[Data records]
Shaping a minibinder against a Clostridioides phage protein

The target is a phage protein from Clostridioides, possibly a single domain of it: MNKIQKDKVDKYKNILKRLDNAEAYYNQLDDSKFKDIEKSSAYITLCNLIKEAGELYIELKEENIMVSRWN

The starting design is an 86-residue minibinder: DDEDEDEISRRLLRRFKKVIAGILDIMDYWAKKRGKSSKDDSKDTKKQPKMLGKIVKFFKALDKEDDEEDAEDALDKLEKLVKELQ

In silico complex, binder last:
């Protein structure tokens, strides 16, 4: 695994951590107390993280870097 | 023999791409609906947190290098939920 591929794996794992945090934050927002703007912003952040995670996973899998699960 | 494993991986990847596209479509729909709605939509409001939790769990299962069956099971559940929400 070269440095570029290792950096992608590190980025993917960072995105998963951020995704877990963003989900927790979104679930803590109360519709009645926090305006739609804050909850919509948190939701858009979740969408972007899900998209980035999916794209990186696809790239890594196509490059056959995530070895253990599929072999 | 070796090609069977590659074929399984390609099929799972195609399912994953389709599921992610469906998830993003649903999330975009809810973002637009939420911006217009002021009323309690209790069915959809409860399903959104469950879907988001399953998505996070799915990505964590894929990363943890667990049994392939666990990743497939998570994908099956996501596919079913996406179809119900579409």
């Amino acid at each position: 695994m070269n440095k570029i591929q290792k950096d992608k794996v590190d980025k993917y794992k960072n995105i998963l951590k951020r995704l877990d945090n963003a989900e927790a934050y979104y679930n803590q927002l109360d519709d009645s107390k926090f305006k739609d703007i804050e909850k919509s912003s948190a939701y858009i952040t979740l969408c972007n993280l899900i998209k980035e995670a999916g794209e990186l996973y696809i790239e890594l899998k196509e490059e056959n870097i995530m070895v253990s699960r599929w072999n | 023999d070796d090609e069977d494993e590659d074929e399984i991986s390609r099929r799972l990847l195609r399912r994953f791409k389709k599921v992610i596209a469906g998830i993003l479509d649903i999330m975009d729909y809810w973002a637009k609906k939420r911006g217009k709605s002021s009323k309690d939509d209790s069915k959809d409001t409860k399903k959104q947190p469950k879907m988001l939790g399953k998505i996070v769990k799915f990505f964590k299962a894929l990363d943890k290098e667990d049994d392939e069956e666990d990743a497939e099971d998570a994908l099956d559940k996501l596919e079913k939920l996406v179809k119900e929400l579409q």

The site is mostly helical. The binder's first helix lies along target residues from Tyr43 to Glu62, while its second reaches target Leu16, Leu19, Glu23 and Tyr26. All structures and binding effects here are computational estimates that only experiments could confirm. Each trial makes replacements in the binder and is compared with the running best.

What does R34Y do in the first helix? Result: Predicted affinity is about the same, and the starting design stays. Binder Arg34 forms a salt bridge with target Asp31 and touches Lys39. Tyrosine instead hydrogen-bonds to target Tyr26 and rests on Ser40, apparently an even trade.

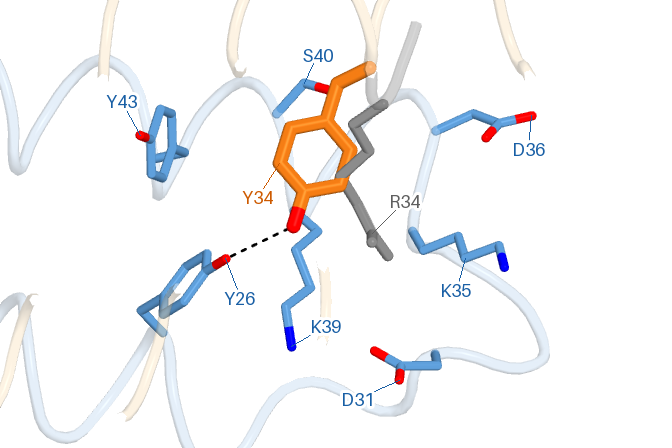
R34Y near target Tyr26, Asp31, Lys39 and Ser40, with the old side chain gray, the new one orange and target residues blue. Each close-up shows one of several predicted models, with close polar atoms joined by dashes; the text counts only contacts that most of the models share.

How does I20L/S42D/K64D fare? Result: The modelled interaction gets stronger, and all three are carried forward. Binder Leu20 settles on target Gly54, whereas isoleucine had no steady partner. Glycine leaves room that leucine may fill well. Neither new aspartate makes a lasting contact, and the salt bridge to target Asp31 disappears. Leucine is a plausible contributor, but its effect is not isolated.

WORK INSTRUCTION ▸ The answer must consist of the entries above, reproduced word for word, without any pictures.

OUTPUT FOR THIS EXERCISE ▸
Shaping a minibinder against a Clostridioides phage protein

The target is a phage protein from Clostridioides, possibly a single domain of it: MNKIQKDKVDKYKNILKRLDNAEAYYNQLDDSKFKDIEKSSAYITLCNLIKEAGELYIELKEENIMVSRWN

The starting design is an 86-residue minibinder: DDEDEDEISRRLLRRFKKVIAGILDIMDYWAKKRGKSSKDDSKDTKKQPKMLGKIVKFFKALDKEDDEEDAEDALDKLEKLVKELQ

In silico complex, binder last:
């Protein structure tokens, strides 16, 4: 695994951590107390993280870097 | 023999791409609906947190290098939920 591929794996794992945090934050927002703007912003952040995670996973899998699960 | 494993991986990847596209479509729909709605939509409001939790769990299962069956099971559940929400 070269440095570029290792950096992608590190980025993917960072995105998963951020995704877990963003989900927790979104679930803590109360519709009645926090305006739609804050909850919509948190939701858009979740969408972007899900998209980035999916794209990186696809790239890594196509490059056959995530070895253990599929072999 | 070796090609069977590659074929399984390609099929799972195609399912994953389709599921992610469906998830993003649903999330975009809810973002637009939420911006217009002021009323309690209790069915959809409860399903959104469950879907988001399953998505996070799915990505964590894929990363943890667990049994392939666990990743497939998570994908099956996501596919079913996406179809119900579409």
């Amino acid at each position: 695994m070269n440095k570029i591929q290792k950096d992608k794996v590190d980025k993917y794992k960072n995105i998963l951590k951020r995704l877990d945090n963003a989900e927790a934050y979104y679930n803590q927002l109360d519709d009645s107390k926090f305006k739609d703007i804050e909850k919509s912003s948190a939701y858009i952040t979740l969408c972007n993280l899900i998209k980035e995670a999916g794209e990186l996973y696809i790239e890594l899998k196509e490059e056959n870097i995530m070895v253990s699960r599929w072999n | 023999d070796d090609e069977d494993e590659d074929e399984i991986s390609r099929r799972l990847l195609r399912r994953f791409k389709k599921v992610i596209a469906g998830i993003l479509d649903i999330m975009d729909y809810w973002a637009k609906k939420r911006g217009k709605s002021s009323k309690d939509d209790s069915k959809d409001t409860k399903k959104q947190p469950k879907m988001l939790g399953k998505i996070v769990k799915f990505f964590k299962a894929l990363d943890k290098e667990d049994d392939e069956e666990d990743a497939e099971d998570a994908l099956d559940k996501l596919e079913k939920l996406v179809k119900e929400l579409q």

The site is mostly helical. The binder's first helix lies along target residues from Tyr43 to Glu62, while its second reaches target Leu16, Leu19, Glu23 and Tyr26. All structures and binding effects here are computational estimates that only experiments could confirm. Each trial makes replacements in the binder and is compared with the running best.

What does R34Y do in the first helix? Result: Predicted affinity is about the same, and the starting design stays. Binder Arg34 forms a salt bridge with target Asp31 and touches Lys39. Tyrosine instead hydrogen-bonds to target Tyr26 and rests on Ser40, apparently an even trade.

R34Y near target Tyr26, Asp31, Lys39 and Ser40, with the old side chain gray, the new one orange and target residues blue. Each close-up shows one of several predicted models, with close polar atoms joined by dashes; the text counts only contacts that most of the models share.

How does I20L/S42D/K64D fare? Result: The modelled interaction gets stronger, and all three are carried forward. Binder Leu20 settles on target Gly54, whereas isoleucine had no steady partner. Glycine leaves room that leucine may fill well. Neither new aspartate makes a lasting contact, and the salt bridge to target Asp31 disappears. Leucine is a plausible contributor, but its effect is not isolated.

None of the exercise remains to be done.